米国市場では、バイデン米大統領が6兆ドル規模のインフラ拡充を提案するとの報道を受けて、ドルは堅調な動きとなった。さらに、米長期金利が上昇したことも加わり、ドルは対円で一時109.92まで上昇し、4/9以来の高値を更新した。一方、クロス円はドル/円の上昇に連れ高となった。特に、英当局者が2022年前半の利上げの可能性を示唆したことを受けて、ポンドは主要通貨に対して上昇した。

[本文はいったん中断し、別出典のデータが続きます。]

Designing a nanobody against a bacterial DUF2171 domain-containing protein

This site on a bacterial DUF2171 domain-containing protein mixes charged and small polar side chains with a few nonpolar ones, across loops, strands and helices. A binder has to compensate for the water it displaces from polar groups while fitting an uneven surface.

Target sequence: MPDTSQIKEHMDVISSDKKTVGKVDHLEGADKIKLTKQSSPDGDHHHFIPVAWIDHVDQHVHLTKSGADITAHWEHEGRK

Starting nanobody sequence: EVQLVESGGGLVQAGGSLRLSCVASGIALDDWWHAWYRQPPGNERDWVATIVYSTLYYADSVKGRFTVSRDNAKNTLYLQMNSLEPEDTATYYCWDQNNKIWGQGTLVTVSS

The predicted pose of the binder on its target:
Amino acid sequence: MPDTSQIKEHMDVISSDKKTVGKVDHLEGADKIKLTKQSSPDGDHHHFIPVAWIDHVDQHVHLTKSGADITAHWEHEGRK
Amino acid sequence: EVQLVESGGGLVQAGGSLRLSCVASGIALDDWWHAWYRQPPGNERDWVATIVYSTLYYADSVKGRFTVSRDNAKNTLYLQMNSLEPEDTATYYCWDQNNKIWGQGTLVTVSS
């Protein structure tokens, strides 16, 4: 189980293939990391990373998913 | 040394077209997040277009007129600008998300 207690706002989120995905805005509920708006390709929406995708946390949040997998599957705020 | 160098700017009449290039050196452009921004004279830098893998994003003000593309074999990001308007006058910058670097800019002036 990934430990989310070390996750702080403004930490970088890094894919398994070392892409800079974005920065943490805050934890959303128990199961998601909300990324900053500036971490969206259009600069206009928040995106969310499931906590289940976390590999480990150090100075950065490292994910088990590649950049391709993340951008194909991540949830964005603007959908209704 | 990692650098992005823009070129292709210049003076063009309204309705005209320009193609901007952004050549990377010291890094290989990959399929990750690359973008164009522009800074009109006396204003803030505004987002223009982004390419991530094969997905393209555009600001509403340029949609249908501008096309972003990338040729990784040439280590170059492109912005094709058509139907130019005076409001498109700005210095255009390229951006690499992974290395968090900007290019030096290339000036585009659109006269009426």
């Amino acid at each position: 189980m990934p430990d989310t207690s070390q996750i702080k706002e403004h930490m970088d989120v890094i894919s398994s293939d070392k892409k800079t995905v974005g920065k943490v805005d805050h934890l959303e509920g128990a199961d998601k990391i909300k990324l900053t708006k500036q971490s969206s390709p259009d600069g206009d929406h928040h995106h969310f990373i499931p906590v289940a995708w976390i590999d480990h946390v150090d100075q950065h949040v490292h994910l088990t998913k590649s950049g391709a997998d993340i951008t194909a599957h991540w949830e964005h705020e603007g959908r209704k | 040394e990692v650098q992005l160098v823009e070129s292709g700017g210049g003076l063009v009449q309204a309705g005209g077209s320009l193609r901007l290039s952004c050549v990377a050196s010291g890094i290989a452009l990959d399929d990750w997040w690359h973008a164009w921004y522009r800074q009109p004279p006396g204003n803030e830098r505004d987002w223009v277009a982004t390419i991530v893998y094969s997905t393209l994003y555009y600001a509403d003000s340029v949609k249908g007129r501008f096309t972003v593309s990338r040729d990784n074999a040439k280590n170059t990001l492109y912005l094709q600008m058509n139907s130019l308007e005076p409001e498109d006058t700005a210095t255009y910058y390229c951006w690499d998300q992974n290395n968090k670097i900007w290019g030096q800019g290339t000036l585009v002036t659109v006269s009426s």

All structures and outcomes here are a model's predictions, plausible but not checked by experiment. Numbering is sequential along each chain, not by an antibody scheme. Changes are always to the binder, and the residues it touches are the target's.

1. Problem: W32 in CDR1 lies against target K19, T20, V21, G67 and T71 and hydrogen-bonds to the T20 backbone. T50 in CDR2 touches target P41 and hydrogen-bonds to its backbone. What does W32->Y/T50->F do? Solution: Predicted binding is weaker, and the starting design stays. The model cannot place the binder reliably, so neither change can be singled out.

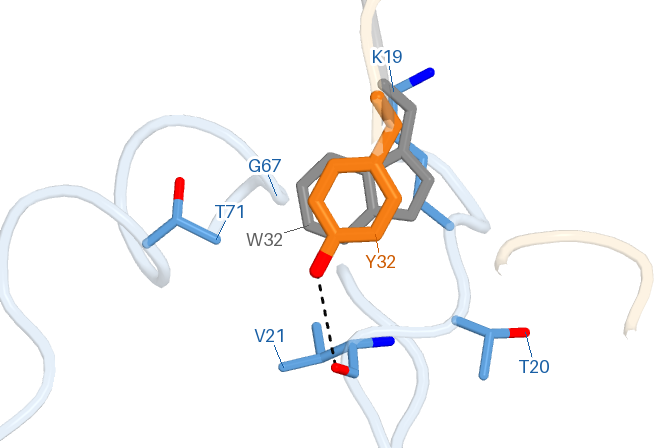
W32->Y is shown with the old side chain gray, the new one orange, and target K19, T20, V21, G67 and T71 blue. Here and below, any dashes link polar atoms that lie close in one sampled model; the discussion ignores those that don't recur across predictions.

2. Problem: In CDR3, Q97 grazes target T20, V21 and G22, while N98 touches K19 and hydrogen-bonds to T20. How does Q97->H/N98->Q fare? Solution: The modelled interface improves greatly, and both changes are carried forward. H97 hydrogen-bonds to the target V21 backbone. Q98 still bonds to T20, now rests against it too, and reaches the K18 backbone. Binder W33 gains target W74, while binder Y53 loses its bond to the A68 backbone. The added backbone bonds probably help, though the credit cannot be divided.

米株式市場では、序盤に発表された米新規失業保険申請件数が4週連続の減少となったことが好感され、ダウ平均株価は序盤に前日比285ドル高まで上昇した。さらに、バイデン米大統領が6兆ドル規模のインフラ拡充を提案との報道も株価の押し上げに寄与した。しかし、その一方で米長期金利が3日ぶりの高水準まで上昇したことが圧迫要因となり、ダウ平均株価は一時66ドル高まで上げ幅を縮小した。終盤にかけて金利上昇が落ち着いたこともあり、ダウ平均は141.59ドル高(0.41%)まで値を戻して終了した。一方、金利動向に敏感なナスダックは終盤にマイナス圏まで下落し、1.72ポイント安(-0.01%)で終了した。
米ドル/円
※出所:FX総合分析チャート10分足
(1)東京市場では、前日の海外市場の堅調な流れを引き継ぎ、ドルは序盤から主要通貨に対して底固い動きとなった。ドル/円は序盤に一時109.21まで上昇した。

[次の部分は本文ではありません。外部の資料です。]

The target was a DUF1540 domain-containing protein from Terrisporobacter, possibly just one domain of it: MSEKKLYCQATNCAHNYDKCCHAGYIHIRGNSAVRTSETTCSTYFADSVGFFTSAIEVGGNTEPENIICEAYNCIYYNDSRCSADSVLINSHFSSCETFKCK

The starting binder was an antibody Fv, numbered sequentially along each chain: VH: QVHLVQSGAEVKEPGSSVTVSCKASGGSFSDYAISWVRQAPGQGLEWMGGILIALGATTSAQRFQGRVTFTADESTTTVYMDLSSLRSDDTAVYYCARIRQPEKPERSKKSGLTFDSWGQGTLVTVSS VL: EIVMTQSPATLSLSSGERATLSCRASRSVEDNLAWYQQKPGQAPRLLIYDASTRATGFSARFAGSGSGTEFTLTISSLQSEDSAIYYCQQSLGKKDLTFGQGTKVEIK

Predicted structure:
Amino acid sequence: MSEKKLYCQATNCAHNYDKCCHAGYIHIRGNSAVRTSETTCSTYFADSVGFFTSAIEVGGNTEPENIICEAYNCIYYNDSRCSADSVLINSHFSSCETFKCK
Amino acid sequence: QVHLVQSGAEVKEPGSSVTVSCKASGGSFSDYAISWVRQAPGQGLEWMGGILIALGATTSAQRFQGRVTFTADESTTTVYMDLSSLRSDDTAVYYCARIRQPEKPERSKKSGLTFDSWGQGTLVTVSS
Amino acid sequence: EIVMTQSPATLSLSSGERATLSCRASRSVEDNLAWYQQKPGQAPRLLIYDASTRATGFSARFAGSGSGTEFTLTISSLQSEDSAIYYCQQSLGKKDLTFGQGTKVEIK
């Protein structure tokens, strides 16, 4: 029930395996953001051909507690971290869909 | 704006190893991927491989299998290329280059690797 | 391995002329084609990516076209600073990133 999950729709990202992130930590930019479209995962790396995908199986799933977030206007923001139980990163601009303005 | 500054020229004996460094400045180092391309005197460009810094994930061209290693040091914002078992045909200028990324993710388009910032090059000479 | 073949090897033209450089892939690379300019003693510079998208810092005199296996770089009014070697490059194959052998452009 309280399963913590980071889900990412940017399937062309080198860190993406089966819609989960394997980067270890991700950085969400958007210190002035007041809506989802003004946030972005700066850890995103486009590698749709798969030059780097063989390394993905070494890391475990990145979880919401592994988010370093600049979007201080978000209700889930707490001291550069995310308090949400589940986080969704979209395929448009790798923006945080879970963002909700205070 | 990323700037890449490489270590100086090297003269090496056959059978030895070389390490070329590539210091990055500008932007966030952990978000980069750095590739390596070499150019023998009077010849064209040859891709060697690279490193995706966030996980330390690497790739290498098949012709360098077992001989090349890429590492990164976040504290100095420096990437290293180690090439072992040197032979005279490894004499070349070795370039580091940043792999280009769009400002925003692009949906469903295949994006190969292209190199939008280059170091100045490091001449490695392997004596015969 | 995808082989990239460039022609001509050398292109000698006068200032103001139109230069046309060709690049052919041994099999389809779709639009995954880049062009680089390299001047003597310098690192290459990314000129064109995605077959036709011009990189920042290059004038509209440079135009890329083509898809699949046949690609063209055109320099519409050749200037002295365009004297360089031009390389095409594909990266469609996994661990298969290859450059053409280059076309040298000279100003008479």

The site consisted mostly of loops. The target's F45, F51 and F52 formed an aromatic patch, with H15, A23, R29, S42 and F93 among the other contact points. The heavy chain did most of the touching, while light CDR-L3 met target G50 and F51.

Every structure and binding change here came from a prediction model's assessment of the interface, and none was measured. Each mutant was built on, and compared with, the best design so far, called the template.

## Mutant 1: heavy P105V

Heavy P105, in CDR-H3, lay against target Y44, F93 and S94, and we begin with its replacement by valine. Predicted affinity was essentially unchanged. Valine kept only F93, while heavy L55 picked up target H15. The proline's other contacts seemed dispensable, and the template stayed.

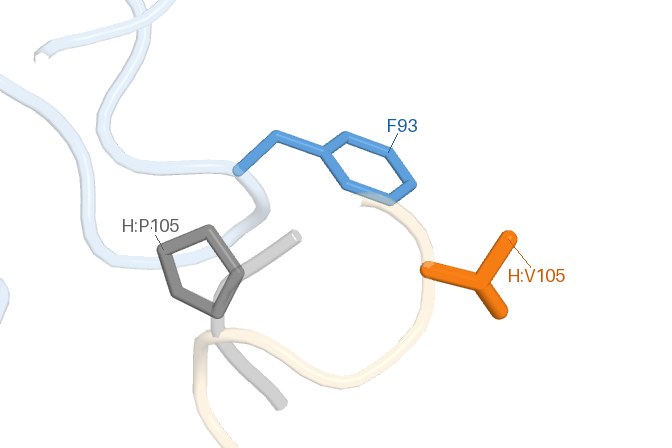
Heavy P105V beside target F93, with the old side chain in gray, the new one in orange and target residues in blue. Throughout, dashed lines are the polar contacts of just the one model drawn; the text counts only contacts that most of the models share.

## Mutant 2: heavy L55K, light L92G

(2)仲値通過後は、米長期金利が低下したこともあり、ドルは主要通貨に対して上値の重い動きとなり、対円では狭いレンジ内の動きが続いた。一方、欧州通貨や資源国通貨は、対ドルで堅調な動きとなったこともあり、対円でも底固い動きとなった。
(3)米国市場では、序盤に発表された米経済指標が強弱まちまちの結果となったことから、反応はやや限定的だった。しかし、バイデン米大統領が6兆ドル規模のインフラ拡充を提案するとの報道を受けて、ドルは堅調な動きとなった。さらに、報道を受けて米長期金利の指標となる米10年債利回りが1.579%から上昇し、3日ぶりの高水準となる1.623%まで上昇したことから、ドルは対円で一時109.92まで上昇し、4/9以来の高値を更新した。一方、クロス円はドル/円の上昇に連れ高となった。特に、英MPC(金融政策委員会)メンバーが、雇用改善の加速を条件に、2022年前半の利上げの可能性を示唆したことを受けて、ポンドは主要通貨に対して上昇し、対円では一時156.08まで上昇し、2018年2/2以来の高値を付けた。

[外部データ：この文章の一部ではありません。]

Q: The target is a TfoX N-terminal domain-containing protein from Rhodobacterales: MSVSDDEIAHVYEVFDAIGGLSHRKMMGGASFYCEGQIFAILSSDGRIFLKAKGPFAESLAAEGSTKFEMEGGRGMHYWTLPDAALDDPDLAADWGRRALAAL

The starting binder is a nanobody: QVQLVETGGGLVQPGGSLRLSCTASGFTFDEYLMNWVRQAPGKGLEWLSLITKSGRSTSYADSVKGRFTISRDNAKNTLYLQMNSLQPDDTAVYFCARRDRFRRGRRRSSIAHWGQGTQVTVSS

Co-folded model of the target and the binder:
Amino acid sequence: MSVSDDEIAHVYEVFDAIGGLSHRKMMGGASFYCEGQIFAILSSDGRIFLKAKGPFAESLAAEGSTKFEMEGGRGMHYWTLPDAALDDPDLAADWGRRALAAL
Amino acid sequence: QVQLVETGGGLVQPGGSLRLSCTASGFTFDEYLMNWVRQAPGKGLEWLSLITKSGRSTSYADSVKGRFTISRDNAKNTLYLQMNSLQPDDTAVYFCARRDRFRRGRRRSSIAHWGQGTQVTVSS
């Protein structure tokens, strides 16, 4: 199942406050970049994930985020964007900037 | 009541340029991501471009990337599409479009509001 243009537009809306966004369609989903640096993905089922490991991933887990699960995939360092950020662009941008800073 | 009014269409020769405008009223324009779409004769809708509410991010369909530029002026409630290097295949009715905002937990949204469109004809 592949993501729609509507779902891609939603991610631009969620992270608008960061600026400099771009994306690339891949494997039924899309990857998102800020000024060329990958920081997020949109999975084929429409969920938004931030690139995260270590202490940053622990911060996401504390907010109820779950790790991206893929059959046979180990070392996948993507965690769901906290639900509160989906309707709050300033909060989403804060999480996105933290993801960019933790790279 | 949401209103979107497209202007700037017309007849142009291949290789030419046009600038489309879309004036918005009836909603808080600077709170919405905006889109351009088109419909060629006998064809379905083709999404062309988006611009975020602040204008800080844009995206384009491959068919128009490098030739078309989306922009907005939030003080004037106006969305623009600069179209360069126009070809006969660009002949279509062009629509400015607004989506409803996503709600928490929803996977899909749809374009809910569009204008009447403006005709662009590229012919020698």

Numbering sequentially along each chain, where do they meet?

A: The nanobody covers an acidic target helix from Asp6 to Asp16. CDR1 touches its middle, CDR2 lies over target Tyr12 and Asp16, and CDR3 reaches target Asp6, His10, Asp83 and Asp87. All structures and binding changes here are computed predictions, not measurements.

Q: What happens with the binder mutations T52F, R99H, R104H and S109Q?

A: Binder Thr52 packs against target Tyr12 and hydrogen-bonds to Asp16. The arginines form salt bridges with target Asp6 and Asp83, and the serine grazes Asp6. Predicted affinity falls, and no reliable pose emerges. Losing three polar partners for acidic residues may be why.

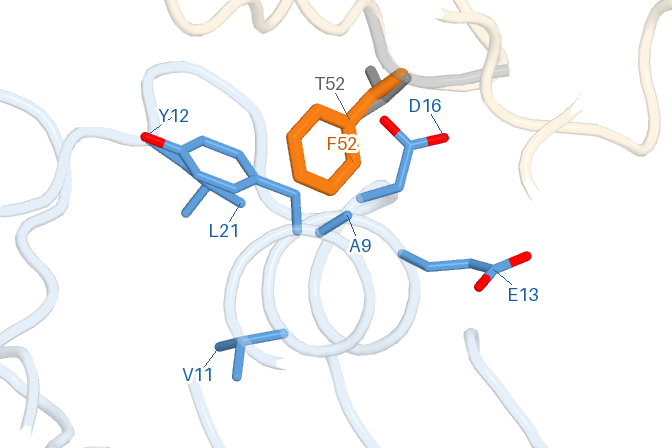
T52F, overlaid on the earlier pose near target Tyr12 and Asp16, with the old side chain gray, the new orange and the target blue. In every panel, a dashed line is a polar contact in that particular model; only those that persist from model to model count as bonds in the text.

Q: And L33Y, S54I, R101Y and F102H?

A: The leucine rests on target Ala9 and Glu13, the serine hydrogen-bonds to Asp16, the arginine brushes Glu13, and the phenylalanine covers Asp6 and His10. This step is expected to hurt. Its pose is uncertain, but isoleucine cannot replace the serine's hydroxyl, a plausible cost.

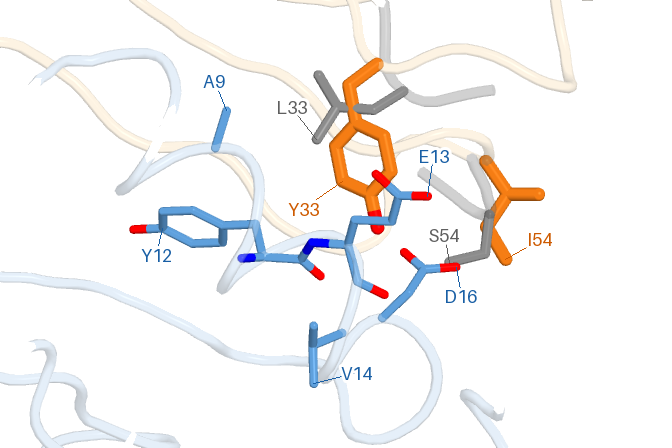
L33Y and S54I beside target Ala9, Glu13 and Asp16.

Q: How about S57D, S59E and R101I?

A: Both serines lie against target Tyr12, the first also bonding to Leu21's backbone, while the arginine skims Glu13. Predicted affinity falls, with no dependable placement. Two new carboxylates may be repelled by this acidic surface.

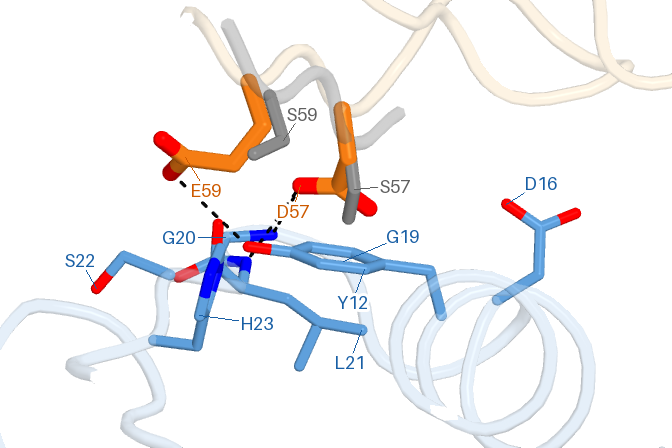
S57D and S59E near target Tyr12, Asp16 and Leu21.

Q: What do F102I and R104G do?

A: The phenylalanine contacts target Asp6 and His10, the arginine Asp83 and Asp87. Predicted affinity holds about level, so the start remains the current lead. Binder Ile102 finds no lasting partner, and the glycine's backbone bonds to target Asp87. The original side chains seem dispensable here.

(4)終盤にかけて、ナスダックがマイナス圏まで下落するなど、主要株価指数が上値の重い動きとなったことや、米長期金利の上昇が一服したこともあり、ドル円・クロス円は上値の重い動きとなった。
本日のトピックス
マーケットでは、日本政府が東京、大阪など9都道府県に発令している緊急事態宣言を6/20まで延長する方向で調整していることが材料視され、やや円が売られる動きとなっている。延長が発表されれば、景気回復の遅れに対する懸念が高まり、改めて円売りが強まる可能性も考えられる。
さらに、米国時間にバイデン米大統領が予算教書を発表するが、ここで6兆ドル規模のインフラ、セーフティネットの拡充を提案すると昨日報道されており、発表が注目される。昨日の報道で、ドル/円は110円台手前まで上昇しているが、来週の米雇用統計を控えて、米国の雇用改善期待もたかまっていることもあり、ドル買い・円売りが強まる可能性を指摘する向きも多くなってきていることから、目先のドルの動きに注目したい。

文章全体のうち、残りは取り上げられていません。